**Work item**
Go through the records and show each line where the word "earlier" occurs.

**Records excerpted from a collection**
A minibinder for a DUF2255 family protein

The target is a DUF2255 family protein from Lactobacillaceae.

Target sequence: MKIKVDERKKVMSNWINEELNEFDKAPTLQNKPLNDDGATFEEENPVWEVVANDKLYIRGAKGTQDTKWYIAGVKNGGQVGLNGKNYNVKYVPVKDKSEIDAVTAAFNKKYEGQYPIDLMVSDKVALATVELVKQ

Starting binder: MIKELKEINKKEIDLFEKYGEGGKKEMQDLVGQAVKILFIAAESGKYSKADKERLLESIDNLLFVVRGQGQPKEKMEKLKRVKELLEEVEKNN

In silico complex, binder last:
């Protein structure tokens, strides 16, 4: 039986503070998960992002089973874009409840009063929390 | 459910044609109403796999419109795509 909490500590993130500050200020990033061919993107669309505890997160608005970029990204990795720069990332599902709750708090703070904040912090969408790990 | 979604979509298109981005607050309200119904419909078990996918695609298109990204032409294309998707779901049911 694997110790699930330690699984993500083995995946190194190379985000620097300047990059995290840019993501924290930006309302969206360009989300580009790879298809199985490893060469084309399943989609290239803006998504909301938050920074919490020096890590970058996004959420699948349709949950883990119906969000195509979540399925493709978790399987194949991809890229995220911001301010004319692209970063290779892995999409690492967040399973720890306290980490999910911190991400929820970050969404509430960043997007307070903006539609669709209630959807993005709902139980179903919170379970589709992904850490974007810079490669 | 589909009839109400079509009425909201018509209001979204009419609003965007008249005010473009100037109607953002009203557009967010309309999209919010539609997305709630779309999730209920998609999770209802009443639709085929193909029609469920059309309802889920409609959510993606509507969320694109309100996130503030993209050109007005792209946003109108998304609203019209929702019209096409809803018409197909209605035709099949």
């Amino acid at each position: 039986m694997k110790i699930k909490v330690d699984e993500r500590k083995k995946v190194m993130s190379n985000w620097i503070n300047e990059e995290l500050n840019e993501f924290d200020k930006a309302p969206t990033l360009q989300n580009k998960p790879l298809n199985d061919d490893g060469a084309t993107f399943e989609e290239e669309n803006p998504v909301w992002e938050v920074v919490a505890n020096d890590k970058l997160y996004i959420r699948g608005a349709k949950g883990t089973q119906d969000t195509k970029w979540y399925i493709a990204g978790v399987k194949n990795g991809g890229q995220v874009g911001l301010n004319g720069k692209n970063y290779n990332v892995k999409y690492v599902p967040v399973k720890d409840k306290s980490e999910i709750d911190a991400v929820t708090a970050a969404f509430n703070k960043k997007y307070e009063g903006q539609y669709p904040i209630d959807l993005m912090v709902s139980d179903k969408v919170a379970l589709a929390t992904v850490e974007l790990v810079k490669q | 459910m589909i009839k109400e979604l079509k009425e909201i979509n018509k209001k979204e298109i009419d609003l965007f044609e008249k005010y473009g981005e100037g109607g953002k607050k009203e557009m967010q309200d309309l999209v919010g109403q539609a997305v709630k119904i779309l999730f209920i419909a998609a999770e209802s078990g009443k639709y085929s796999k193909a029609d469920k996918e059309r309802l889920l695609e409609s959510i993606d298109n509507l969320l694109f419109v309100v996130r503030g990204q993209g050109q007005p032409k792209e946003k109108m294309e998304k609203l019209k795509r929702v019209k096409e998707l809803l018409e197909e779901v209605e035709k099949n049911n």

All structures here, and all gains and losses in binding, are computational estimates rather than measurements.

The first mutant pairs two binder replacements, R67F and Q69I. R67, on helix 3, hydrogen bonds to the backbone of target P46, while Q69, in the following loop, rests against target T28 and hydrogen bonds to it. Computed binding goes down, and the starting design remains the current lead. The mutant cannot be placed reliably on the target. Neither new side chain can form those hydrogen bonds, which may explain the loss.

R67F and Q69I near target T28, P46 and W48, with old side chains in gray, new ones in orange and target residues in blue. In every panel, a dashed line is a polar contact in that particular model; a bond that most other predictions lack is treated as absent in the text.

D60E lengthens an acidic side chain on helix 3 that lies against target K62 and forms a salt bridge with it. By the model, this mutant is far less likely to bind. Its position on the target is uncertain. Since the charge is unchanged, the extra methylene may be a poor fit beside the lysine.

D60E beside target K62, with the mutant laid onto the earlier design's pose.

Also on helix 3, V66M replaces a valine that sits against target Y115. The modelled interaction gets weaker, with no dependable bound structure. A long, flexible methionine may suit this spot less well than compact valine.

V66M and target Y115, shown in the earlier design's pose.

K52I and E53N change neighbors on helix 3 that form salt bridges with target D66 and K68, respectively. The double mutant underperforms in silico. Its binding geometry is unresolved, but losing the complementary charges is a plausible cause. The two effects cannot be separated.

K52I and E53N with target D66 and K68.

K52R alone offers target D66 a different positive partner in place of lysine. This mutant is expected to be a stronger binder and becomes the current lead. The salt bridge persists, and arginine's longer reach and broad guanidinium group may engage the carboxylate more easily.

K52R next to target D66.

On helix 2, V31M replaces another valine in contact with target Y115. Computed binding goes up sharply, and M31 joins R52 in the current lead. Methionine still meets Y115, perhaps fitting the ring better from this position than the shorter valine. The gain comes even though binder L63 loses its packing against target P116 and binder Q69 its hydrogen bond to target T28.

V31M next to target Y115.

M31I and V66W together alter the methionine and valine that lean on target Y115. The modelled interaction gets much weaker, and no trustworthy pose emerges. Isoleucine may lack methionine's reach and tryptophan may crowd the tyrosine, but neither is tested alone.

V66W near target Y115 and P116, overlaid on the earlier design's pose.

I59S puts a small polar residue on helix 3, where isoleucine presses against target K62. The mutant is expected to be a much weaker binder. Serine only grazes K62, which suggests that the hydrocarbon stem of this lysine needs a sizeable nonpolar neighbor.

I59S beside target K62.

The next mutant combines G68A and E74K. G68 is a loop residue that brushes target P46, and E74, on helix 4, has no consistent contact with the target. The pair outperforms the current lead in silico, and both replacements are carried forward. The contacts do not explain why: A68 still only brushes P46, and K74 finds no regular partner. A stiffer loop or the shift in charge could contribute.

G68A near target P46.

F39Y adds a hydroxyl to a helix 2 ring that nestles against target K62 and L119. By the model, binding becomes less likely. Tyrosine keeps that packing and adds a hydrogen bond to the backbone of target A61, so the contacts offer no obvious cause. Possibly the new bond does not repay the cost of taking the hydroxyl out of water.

**Solution for this exercise**
D60E beside target K62, with the mutant laid onto the earlier design's pose.
V66M and target Y115, shown in the earlier design's pose.
V66W near target Y115 and P116, overlaid on the earlier design's pose.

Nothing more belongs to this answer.